It's 10 degrees outside today, here in Maine.
I wonder how cold it was 25 years ago on this day in New York City?
As cold as a killers heart? I doubt it.
Back then I lived in Northern Michigan. I remember cleaning the snow off my car while warming it up for my drive to a neighboring town where my job was. It was late. I worked the graveyard shift in a factory.
I remember turning the car radio on and hearing the news bulletin.
A life altering event had occured tonight, one that was about to grip and unite the world in sadness.
"John Lennon was shot dead tonight in front of his New York City apartment."
I remember turning my car off and going back into the housed in shock and calling in sick.
I would not be going to work this night.

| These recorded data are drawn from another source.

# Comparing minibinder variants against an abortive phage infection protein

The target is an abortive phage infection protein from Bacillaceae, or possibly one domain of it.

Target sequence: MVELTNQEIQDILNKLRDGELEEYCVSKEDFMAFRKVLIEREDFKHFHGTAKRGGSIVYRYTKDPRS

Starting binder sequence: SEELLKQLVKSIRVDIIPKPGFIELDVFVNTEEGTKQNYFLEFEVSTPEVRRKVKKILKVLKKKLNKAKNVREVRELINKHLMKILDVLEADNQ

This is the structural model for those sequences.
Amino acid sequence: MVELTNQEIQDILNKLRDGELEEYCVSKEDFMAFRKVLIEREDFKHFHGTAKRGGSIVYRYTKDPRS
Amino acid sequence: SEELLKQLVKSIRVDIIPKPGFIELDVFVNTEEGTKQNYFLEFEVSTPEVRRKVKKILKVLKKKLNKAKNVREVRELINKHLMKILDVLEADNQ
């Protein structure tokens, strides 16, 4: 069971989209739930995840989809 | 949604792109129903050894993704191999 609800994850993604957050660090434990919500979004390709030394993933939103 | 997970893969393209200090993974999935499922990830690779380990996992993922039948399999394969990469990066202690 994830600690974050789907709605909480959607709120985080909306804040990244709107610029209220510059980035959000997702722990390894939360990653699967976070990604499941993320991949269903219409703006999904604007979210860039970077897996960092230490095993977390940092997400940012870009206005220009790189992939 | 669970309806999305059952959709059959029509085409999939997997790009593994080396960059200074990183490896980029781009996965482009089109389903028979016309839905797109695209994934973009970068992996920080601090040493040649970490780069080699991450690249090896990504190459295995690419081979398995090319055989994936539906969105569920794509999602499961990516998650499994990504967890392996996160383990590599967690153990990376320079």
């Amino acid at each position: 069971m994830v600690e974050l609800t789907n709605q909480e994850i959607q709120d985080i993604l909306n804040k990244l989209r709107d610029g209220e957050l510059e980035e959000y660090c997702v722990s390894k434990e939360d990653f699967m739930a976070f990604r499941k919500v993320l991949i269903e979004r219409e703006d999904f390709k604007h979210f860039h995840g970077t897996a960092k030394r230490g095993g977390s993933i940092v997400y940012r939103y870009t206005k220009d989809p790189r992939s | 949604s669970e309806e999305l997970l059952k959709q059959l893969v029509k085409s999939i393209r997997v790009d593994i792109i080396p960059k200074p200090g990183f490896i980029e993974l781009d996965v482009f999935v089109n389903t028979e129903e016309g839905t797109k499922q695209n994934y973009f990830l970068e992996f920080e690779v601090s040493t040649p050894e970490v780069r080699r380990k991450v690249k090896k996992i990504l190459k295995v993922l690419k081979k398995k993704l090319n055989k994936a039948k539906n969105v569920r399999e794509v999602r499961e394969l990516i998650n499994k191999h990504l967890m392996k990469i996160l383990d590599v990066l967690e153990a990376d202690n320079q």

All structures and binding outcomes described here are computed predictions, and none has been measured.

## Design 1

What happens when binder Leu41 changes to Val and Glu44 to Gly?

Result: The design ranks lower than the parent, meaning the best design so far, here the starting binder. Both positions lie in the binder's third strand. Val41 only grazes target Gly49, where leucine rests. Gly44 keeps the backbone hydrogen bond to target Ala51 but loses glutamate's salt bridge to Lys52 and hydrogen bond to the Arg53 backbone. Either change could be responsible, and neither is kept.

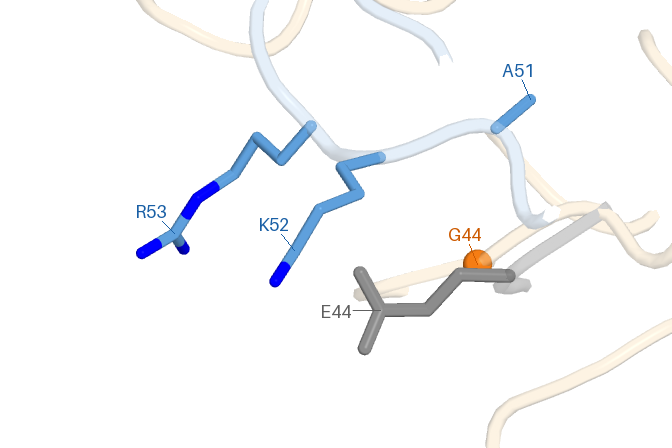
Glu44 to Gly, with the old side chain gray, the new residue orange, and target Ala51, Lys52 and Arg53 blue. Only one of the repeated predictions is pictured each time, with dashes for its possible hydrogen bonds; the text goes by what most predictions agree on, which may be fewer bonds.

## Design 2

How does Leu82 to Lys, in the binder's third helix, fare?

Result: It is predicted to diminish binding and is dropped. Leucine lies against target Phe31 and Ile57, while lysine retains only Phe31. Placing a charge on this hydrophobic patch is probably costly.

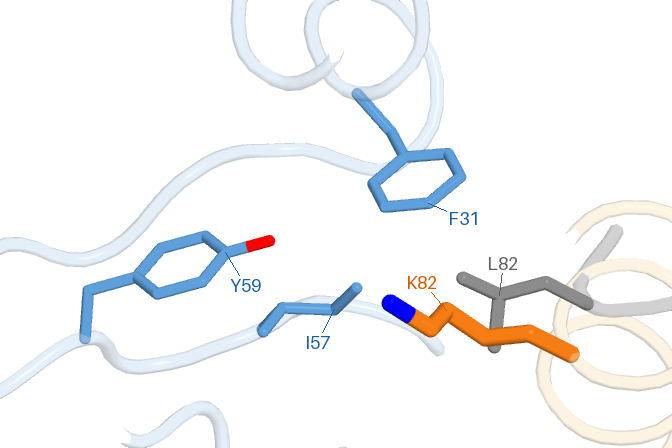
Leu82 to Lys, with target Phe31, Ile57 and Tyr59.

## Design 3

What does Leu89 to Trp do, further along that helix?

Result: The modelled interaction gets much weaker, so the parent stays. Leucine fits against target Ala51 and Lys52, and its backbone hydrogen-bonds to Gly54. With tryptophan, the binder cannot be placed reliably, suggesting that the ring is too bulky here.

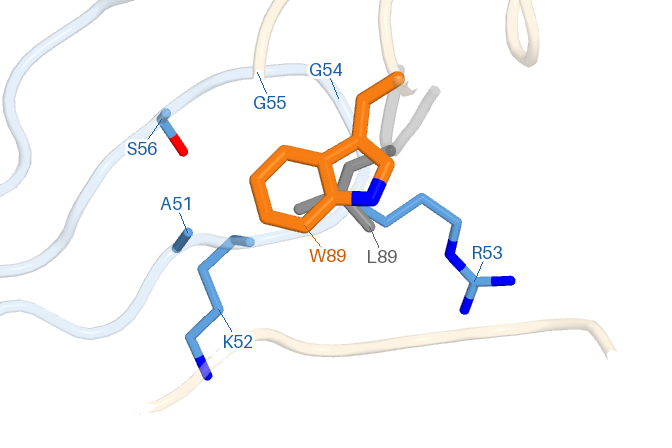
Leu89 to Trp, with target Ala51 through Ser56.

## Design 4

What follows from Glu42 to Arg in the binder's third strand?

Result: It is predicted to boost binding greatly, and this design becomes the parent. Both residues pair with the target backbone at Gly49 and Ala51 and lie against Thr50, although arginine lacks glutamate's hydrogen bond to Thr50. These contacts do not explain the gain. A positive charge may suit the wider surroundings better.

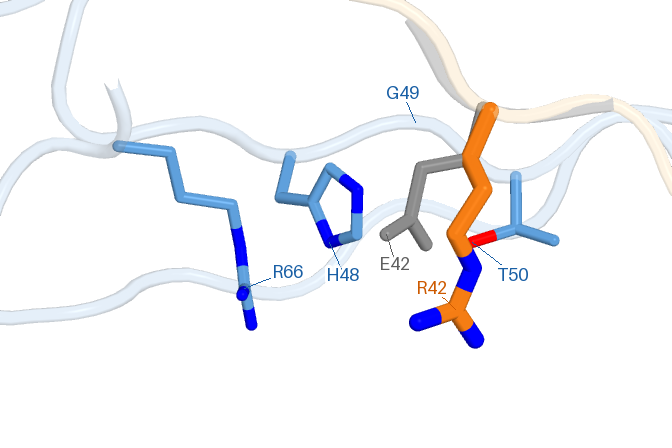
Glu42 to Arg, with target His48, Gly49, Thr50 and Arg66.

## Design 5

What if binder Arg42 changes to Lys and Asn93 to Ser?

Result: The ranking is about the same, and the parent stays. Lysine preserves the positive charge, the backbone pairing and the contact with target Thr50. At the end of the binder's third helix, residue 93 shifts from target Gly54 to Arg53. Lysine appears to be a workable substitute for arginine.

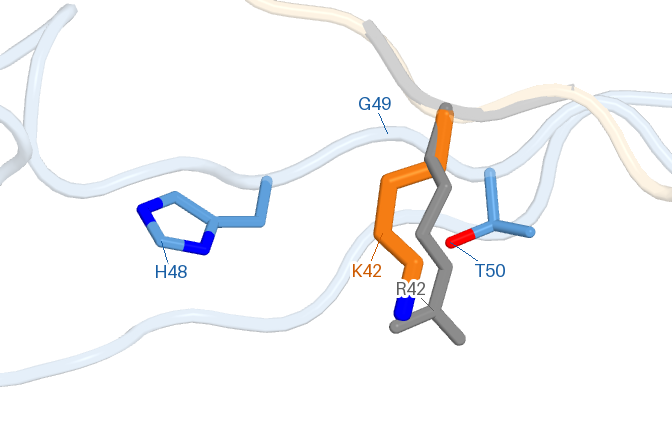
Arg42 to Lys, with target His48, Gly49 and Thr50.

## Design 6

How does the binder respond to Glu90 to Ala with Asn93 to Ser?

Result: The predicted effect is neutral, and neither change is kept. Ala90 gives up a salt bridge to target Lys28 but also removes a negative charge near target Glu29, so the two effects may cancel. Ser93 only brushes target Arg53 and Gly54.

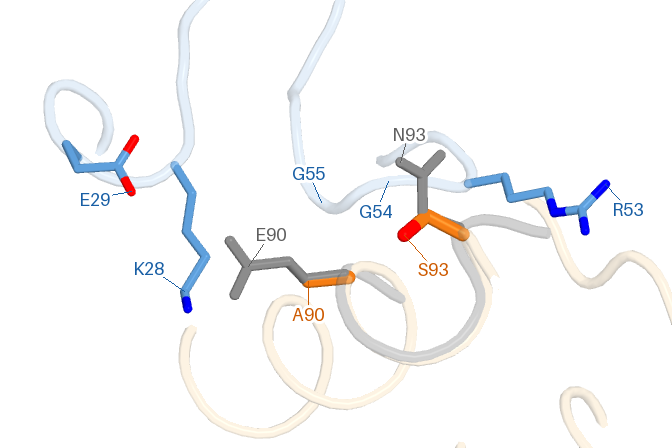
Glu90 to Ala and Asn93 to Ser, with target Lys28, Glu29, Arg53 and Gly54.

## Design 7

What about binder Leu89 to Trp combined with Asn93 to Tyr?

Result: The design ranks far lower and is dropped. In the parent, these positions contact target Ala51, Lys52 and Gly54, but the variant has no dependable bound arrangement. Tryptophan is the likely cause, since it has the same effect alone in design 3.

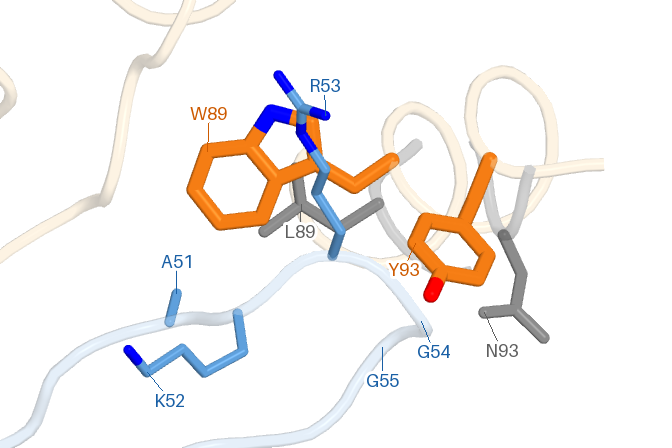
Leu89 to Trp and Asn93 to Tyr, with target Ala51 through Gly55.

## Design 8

I was sick to my stomach. Paralyzed in disbelief.
I lost a hero. The world lost a friend. How could this be?
Just typing this brings tears to my eyes. Why do I feel so connected?
It's been 25 years since he died, but it seems like a day.
John and I go back even further.
My first Beatles album was Sgt. Pepper. I was about 12 years old and it was like a great story book to me. I would listen to every word and in my mind I would see this whole movie playing.
It was more than music to me.
That was just the beginning of course, later I would follow all of the Beatles activities in the news, collecting articles from newspapers and magazines. I would spend hours reading their lyrics and trying to analyze each song, looking up every word and British slang that I didn't understand. It was only later, around the time of the break up, that I went back to Beatlemania and caught up with their entire history.
There was no video then, so I would put a cassette recorder in front of the television set so I could record John Lennon on the Tom Snyder Show, or record the news when Paul McCartney got busted taking marijuana into Japan. And then the night when every channel had special news reports on the death of the Beatle.
I guess my point here is that I grew up with Lennon. It was all very personal to me. The Beatles were the soundtrack to my life so far.
I still have a trunk full of books, newspapers, magazines, rare vinyl, and memories of the Fab Four.
From John, In His Own Write, to Yoko's Grapefruit.
Two Virgins, and The Wedding Album."
Headlines like, "John and Yoko attend the Watergate Hearings."
And from the N.Y.Post, "John Lennon Shot Dead."
I don't really know where I want to go with this story unless it's just to say that I remember.
My tears are real.
And though it makes me sad, I remember the happiness.
I remember the controversy of his honesty.
I remember believing that "All You Need Is Love."
I will continue to believe, and I will always remember.
I will remember someone who had the world at his finger tips and all he asked for was that we... "Give Peace A chance."